我看了他一眼,将电话放进口袋,朝侧门走去。
拦了一辆出租车,将手里的电话往司机面前一晃,他看到地址,点了点头。我继续闭上眼睛睡觉。
几百年没睡过这么足了,整个人都昏昏沉沉的,越睡越疲惫。思想是空的,梦也是空的,什么都没有。

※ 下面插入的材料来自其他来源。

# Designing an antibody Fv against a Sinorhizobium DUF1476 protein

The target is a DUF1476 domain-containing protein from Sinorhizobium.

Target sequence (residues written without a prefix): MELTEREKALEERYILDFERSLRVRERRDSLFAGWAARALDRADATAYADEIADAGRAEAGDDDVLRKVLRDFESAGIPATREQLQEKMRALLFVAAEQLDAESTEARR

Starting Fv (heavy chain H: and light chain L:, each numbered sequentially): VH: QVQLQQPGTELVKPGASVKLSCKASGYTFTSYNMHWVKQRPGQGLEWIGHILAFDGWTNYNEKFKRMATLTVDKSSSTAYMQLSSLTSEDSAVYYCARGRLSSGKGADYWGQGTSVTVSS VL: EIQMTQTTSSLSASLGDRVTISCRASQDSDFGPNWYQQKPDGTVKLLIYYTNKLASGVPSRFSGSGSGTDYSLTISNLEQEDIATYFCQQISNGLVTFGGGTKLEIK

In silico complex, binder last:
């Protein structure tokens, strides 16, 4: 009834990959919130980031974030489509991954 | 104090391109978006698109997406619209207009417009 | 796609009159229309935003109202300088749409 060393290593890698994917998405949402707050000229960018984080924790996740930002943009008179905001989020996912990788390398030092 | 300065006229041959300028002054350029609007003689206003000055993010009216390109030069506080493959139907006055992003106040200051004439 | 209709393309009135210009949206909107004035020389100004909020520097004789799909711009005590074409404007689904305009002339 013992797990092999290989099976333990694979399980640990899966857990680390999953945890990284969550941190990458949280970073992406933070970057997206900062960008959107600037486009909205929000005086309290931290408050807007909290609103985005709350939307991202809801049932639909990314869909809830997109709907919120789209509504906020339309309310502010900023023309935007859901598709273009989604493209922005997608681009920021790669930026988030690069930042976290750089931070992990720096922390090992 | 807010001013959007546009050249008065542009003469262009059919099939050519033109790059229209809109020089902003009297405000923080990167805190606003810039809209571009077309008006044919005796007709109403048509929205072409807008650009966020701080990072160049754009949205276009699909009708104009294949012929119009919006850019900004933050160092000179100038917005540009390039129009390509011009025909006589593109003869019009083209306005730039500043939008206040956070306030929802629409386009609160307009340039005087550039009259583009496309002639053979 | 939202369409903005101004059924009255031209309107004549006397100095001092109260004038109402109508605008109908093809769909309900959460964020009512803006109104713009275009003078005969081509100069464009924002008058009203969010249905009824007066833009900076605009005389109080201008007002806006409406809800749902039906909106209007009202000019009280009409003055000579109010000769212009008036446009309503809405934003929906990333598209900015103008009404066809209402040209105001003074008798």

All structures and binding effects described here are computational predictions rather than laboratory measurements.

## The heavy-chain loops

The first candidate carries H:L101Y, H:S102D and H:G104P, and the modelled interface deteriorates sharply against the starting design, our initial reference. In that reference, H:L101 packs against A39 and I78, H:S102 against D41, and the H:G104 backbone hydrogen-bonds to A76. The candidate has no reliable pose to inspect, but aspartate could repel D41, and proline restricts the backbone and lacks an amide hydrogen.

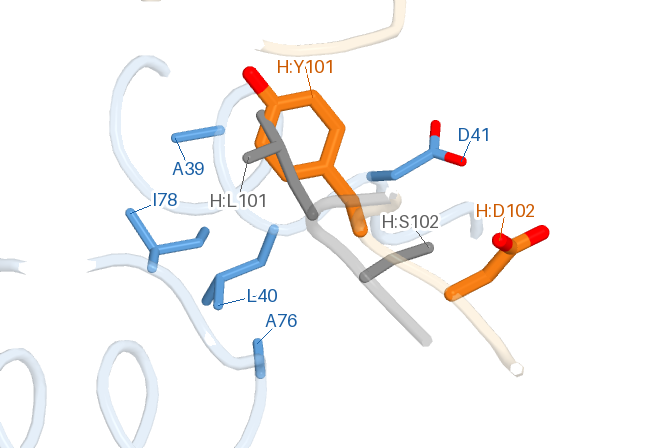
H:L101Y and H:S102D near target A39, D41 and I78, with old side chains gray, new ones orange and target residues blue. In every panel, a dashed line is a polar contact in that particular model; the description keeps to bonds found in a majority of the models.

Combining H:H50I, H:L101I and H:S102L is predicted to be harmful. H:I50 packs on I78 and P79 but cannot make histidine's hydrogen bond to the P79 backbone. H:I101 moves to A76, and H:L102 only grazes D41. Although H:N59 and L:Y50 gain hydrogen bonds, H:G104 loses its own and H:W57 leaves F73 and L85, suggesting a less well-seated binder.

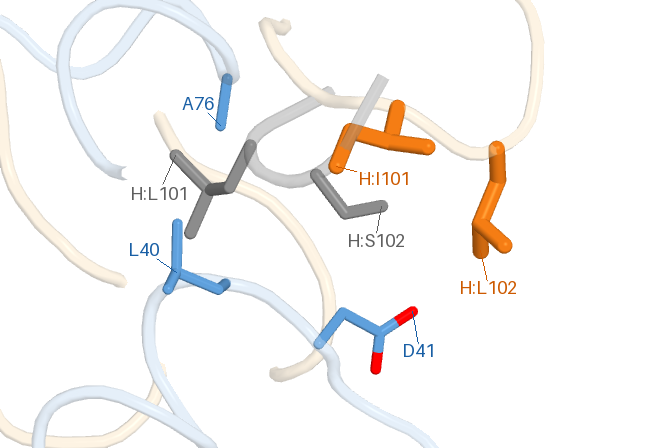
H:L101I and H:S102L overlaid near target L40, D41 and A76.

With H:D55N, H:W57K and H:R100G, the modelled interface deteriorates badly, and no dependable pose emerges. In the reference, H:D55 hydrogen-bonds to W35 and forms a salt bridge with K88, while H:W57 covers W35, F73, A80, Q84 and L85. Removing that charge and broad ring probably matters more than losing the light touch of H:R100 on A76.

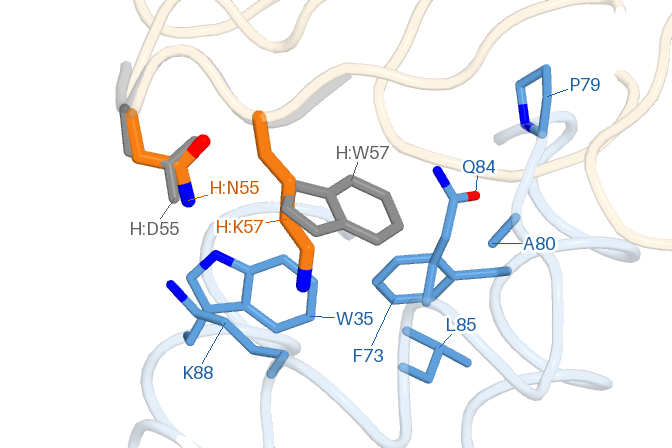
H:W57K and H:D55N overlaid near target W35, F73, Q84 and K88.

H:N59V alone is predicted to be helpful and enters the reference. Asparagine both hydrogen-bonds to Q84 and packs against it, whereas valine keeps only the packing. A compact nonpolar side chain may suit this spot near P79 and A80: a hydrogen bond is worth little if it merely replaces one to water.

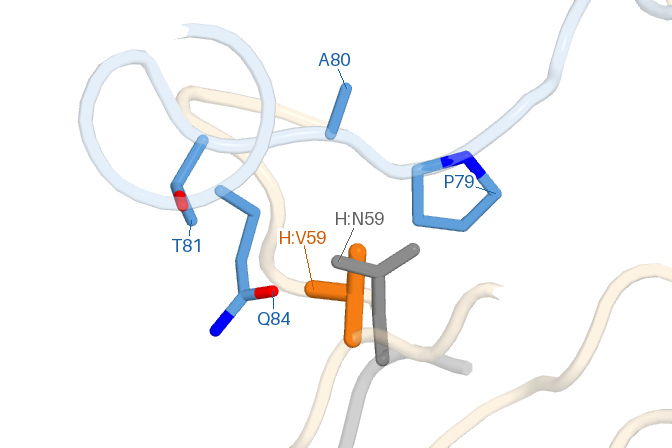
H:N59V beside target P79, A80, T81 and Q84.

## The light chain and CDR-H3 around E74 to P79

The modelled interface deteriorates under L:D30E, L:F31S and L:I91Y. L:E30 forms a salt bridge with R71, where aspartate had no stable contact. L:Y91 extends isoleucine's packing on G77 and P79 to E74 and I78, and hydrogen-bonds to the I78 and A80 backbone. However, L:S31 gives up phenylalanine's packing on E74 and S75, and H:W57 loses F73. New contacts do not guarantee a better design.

整个车程大概有近两个多小时,才到了一个看起来戒备森严的地方,一看到车,马上就有人过来寻问,一身军装面色严肃,
厚靴子走路的声音稳重,节奏感十足,我从车上下来说找卡尔,他马上跑去打电话。
坐在车顶上,双手竖在身体两侧,侧过头看风景,司机瞪大了眼,敢怒不敢言。
空气非常新鲜,蓝天白云,一整个山坡的向日葵,金色的圆盘在浓浓的绿色中间,向着太阳盛开,朝气蓬勃,被风吹过,好像
洒下一地灿烂的微笑。这种花,天亮和天黑完全不同。
阳光明晃晃地照着,让人的眼睛都睁不开。
安静空旷的世界,抬起头就能自由的呼吸。
第 5 章
一个人走过来,三十岁左右,黑眼睛黑头发,五官冷俊,轮廓很深,虽然带着不明的笑,可眼睛深处却是轻浮而无情,应该是
中国人,穿着随性,颇有牛仔的感觉。他从上到下打量着,我毫不畏惧的随他,“卡尔?”他点头。
正要从车上跳下来,他伸手一拦, “等一下,先别下车,你想进这里?”这声音怎么听起来很看不起人一样?不过,还好说
的是中文,字正腔圆。
我撇撇嘴,“你是不是没钱付车费?”
他看了眼等在一边的司机,转过头来,冷冷的目光倒和周信有些像,不过周信看人是绝对的不屑,他还知道将那种不屑藏
起来,“我这里不养废人,如果你表现不好,支撑不下去,想哭鼻子的话,走之前不要和任何人打招呼,最好趁夜逃走,因为
我讨厌看到没用的废物...”这人的笑容看不出善意还是恶意,一看就是很喜欢戏弄人。
我没兴趣的回,“你是不是没钱付车费?”指了指冒冷汗的司机, “他等很久了。”
“小东西,”这人一笑,想要拍我的头,被我躲开。陌生人的近身触碰会让我条件反射动拳头。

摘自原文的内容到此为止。